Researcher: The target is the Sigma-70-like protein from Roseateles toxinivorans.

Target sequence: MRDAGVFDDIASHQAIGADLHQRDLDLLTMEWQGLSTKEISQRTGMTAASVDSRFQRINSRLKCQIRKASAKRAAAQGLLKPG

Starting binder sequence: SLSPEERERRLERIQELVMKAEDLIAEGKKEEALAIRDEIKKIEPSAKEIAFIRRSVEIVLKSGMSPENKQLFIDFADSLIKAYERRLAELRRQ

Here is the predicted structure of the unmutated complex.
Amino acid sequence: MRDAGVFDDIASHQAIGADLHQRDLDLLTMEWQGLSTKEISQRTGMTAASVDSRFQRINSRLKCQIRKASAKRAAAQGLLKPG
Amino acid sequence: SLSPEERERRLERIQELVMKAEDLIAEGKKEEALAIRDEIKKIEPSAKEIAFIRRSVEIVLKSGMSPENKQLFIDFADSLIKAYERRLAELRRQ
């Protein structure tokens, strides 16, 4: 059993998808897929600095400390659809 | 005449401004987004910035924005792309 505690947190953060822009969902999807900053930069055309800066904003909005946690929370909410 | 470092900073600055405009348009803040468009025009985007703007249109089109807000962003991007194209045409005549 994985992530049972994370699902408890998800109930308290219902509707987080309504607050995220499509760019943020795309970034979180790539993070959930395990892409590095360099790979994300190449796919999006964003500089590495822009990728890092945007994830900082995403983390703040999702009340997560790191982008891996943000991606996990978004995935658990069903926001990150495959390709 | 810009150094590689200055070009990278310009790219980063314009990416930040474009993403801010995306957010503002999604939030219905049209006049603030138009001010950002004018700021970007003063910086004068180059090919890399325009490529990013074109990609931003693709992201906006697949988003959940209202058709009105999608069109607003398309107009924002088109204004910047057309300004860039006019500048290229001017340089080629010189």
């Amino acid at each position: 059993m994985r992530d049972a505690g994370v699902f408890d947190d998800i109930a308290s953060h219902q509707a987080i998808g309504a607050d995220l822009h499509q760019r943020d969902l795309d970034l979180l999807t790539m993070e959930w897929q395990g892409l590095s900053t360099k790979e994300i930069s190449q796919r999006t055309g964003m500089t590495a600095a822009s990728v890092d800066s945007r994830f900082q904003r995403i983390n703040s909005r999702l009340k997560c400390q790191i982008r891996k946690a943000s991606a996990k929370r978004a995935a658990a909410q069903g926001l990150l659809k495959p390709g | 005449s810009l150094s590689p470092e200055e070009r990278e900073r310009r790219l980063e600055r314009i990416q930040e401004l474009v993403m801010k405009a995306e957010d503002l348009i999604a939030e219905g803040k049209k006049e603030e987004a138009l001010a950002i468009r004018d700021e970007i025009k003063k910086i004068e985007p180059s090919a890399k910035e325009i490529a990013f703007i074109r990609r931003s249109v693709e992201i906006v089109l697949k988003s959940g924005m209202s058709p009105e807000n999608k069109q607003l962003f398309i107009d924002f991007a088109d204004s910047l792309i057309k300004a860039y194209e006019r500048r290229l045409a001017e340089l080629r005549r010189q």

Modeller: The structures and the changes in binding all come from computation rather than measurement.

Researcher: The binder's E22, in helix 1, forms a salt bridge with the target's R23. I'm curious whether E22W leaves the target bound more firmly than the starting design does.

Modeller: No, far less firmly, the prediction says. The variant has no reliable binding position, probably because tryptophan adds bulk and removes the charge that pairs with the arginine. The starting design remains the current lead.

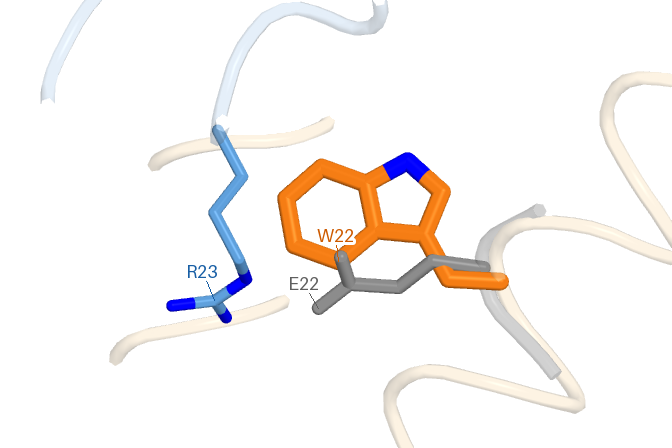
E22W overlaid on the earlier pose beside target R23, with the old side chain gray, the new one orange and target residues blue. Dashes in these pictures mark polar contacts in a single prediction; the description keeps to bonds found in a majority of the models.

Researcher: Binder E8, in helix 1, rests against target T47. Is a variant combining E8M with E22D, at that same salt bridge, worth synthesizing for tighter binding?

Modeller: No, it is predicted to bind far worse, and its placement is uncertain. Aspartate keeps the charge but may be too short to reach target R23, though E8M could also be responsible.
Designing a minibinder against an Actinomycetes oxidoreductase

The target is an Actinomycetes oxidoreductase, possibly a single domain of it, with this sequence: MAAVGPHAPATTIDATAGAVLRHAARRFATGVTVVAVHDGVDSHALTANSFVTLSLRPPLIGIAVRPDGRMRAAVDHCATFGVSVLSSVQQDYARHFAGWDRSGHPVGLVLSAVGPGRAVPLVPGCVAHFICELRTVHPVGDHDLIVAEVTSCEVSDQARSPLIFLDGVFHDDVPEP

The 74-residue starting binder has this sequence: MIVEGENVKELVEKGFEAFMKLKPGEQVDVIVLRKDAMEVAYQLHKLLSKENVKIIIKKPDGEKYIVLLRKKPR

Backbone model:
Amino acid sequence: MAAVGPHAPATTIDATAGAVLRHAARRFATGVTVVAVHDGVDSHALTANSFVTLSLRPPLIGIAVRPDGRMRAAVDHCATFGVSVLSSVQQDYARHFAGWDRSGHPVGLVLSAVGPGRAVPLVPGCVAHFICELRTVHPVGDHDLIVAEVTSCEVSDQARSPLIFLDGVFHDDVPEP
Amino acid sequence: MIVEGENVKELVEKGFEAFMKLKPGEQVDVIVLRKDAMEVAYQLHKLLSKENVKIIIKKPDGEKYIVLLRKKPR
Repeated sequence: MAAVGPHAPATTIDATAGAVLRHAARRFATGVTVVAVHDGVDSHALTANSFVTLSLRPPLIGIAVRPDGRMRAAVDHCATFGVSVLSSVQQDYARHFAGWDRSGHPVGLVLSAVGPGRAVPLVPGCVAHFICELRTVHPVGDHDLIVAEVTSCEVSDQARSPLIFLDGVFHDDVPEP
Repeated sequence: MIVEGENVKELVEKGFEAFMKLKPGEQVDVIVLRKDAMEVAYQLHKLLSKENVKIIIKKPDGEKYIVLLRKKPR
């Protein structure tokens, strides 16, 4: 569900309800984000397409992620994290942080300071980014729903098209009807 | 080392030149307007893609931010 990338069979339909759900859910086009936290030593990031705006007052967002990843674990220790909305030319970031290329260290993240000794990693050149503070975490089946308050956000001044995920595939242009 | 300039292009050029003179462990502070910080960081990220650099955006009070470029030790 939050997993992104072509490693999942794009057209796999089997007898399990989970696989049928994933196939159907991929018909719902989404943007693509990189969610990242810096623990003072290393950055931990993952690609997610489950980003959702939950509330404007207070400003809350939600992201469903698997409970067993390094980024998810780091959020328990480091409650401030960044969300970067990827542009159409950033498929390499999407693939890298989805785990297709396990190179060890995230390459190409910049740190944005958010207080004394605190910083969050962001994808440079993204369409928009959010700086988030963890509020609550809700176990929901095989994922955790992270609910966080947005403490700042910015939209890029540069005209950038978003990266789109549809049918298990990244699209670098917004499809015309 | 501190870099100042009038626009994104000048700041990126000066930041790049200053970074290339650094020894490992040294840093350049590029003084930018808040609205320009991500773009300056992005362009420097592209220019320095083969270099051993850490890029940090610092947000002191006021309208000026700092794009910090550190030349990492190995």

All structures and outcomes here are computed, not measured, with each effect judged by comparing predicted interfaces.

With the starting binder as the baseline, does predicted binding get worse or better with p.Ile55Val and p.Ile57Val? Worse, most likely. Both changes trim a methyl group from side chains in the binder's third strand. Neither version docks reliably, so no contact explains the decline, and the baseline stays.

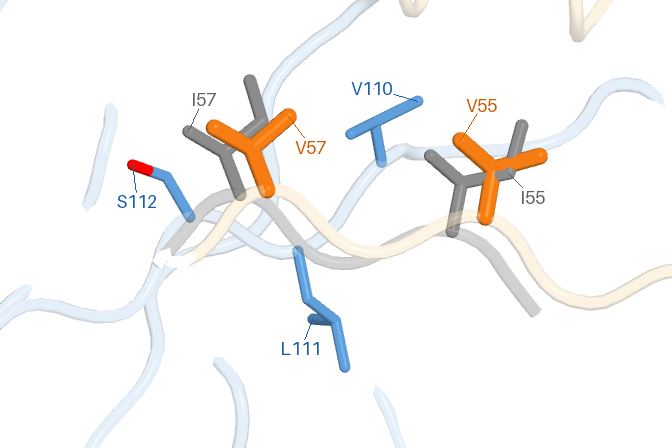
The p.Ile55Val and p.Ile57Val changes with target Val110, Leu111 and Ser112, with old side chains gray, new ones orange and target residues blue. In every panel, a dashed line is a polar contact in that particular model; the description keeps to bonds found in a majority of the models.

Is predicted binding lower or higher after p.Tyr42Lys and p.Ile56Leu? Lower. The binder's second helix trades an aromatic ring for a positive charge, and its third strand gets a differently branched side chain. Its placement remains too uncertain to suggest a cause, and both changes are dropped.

◆ ◆ ◆ ◆ ◆ ◆ ◆

Task description:
Look through the entries above and list every line containing "bonds".

Result:
E22W overlaid on the earlier pose beside target R23, with the old side chain gray, the new one orange and target residues blue. Dashes in these pictures mark polar contacts in a single prediction; the description keeps to bonds found in a majority of the models.
The p.Ile55Val and p.Ile57Val changes with target Val110, Leu111 and Ser112, with old side chains gray, new ones orange and target residues blue. In every panel, a dashed line is a polar contact in that particular model; the description keeps to bonds found in a majority of the models.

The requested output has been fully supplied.